Graph metric

This module defines the SimpleGraph.dist function, which takes pairs of vertices to the length of the shortest walk between them.

Main definitions

• SimpleGraph.dist is the graph metric.

Todo

• Provide an additional computable version of SimpleGraph.dist for when G is connected.

• Evaluate Nat vs ENat for the codomain of dist, or potentially having an additional edist when the objects under consideration are disconnected graphs.
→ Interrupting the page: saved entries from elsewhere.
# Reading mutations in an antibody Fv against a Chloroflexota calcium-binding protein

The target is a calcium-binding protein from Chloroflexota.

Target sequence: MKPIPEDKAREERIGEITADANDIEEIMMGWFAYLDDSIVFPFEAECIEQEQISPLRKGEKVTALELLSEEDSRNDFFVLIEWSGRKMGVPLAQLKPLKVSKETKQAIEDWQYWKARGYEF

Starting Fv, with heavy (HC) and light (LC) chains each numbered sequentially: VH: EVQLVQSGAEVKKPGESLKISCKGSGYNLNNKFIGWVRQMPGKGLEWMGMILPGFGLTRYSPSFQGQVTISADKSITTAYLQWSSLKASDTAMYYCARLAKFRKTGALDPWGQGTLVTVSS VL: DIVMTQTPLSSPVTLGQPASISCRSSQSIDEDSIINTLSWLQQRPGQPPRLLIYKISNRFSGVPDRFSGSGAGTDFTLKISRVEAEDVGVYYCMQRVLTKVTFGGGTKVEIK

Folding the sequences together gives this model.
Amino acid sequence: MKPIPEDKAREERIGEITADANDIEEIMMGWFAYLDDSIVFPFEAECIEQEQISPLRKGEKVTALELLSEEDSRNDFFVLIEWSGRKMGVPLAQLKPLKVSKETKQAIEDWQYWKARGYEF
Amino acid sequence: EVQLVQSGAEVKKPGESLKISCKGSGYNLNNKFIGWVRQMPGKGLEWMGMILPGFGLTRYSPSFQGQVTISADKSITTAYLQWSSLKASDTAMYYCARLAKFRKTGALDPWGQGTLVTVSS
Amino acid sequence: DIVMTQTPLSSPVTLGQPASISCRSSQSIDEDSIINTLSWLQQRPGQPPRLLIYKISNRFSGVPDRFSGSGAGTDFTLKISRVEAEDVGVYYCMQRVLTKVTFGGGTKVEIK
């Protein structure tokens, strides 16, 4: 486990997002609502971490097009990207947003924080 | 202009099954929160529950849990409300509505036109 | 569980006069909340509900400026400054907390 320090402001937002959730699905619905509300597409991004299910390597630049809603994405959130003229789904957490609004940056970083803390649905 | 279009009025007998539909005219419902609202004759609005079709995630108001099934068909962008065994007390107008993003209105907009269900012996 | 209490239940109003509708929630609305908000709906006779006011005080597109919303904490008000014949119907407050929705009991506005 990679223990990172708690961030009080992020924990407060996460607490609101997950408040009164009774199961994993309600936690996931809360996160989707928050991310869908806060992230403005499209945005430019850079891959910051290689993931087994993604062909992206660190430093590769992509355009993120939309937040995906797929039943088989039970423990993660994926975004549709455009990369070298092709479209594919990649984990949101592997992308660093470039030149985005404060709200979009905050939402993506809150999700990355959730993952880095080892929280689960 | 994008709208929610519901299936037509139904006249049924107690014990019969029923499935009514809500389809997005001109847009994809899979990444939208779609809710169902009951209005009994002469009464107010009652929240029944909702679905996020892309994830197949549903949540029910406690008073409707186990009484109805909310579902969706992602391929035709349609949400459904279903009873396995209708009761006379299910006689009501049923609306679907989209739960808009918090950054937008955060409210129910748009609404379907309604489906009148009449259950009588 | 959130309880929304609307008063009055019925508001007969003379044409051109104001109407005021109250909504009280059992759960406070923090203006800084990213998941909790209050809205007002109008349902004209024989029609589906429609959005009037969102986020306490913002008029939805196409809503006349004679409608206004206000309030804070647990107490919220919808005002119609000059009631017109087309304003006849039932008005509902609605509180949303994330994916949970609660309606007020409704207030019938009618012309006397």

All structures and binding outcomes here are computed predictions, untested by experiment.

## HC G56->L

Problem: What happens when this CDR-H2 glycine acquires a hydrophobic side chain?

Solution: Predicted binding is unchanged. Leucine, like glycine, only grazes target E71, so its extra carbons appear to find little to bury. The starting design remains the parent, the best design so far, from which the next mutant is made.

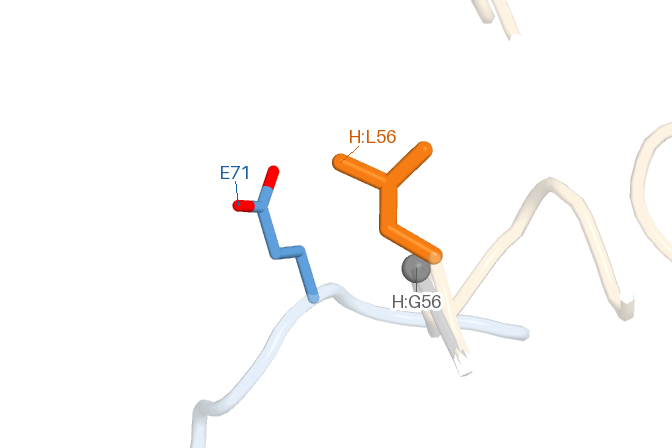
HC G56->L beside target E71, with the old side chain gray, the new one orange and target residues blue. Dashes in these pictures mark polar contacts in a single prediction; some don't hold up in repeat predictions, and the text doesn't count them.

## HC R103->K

• When directed graphs exist, a directed notion of distance, likely ENat-valued.

Tags

graph metric, distance

Metric

noncomputable def SimpleGraph.dist {V : Type u_1} (G : SimpleGraph V) (u : V) (v : V) : ℕ

The distance between two vertices is the length of the shortest walk between them. If no such walk exists, this uses the junk value of 0.

Equations

• SimpleGraph.dist G u v = sInf (Set.range SimpleGraph.Walk.length)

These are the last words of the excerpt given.